High-precision guesswork for high-precision products! Does that reflect your company’s philosophy? If it does, you may want to think again. 

I’m sure you must be very proud of your products. A lot of effort and energy went into engineering your initial ideas into the state-of-the-art applications and solutions they are now. And already they bolstered your reputation and helped you win the trust of your customers at home.

So why would you undermine that trust with less than trustworthy, unreliable, and potentially dangerous technical documents? Your products, and of course your customers, deserve better. 

 

Technical writing may miss the mark sometimes. A good translator will notice. Before your clients do. Or your clients’ lawyers. 

Competition is tough. Even on the market for your high- precision products. But if you absolutely have to cut corners, make sure you cut the right ones.

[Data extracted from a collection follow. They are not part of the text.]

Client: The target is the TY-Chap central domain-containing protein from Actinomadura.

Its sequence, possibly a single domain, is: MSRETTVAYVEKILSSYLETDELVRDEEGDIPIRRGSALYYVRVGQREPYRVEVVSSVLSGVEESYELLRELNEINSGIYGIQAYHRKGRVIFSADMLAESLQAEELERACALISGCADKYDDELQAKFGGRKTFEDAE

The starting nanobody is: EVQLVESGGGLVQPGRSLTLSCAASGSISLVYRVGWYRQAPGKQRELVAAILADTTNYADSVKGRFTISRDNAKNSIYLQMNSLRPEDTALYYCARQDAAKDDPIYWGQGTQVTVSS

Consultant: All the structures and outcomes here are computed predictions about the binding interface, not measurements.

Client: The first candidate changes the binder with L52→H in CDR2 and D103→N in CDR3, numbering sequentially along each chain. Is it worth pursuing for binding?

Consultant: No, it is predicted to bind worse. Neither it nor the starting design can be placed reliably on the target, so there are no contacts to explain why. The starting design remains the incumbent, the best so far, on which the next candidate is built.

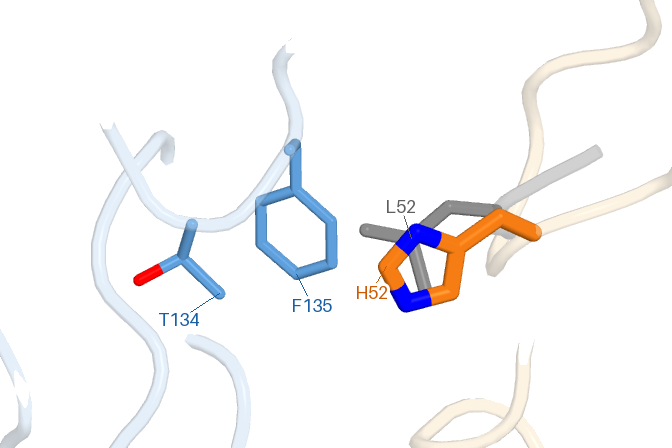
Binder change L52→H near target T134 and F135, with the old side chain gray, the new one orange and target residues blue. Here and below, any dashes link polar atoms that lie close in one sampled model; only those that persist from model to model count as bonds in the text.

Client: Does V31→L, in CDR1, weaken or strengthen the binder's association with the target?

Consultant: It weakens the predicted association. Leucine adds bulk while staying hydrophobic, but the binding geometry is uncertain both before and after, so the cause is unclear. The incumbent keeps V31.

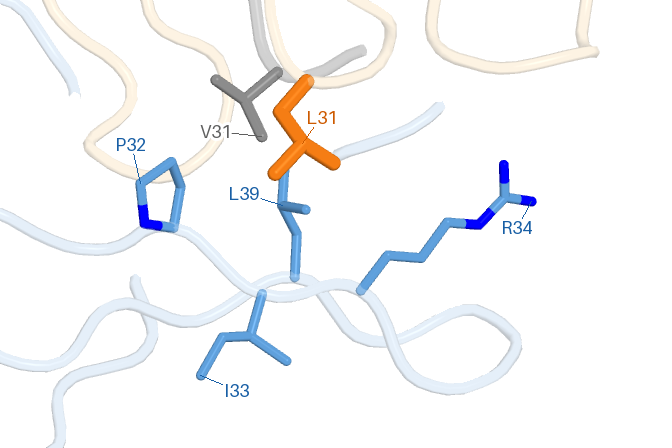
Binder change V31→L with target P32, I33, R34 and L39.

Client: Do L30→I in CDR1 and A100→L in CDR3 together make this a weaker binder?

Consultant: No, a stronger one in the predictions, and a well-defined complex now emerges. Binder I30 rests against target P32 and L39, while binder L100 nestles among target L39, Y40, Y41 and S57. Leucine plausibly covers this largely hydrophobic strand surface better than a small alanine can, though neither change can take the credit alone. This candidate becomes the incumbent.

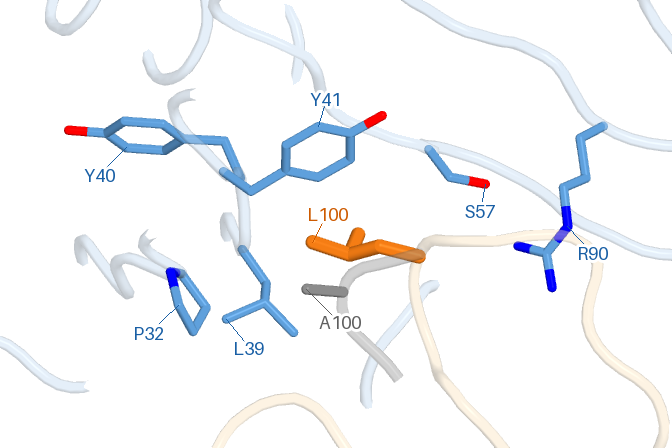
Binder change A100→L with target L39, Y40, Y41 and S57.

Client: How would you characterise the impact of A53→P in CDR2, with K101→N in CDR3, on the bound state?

Your engineers may be doing a terrific job – developing and engineering, that is. Not every engineer is a natural born writer, though. That is perfectly okay, if you have at least one other pair of critical eyes that will pay attention even to minor details. And very often this pair of eyes belongs to your technical translator. 

 

You’d rather have your translator ask questions than your customers. Then again, you’re lucky if your customers still ask. They might as well look for answers elsewhere. 

If your translator spots any inconsistencies, incoherencies, or glaring mistakes, he will flag them and ask you for clarification. Not because he is out of his depth, but because he cares about the quality of your documentation at least as much as you do. And because he does not want you to lose that hard-won trust you established with your customers.

Building trust is hard work. Ruining it all takes little more than a rush job.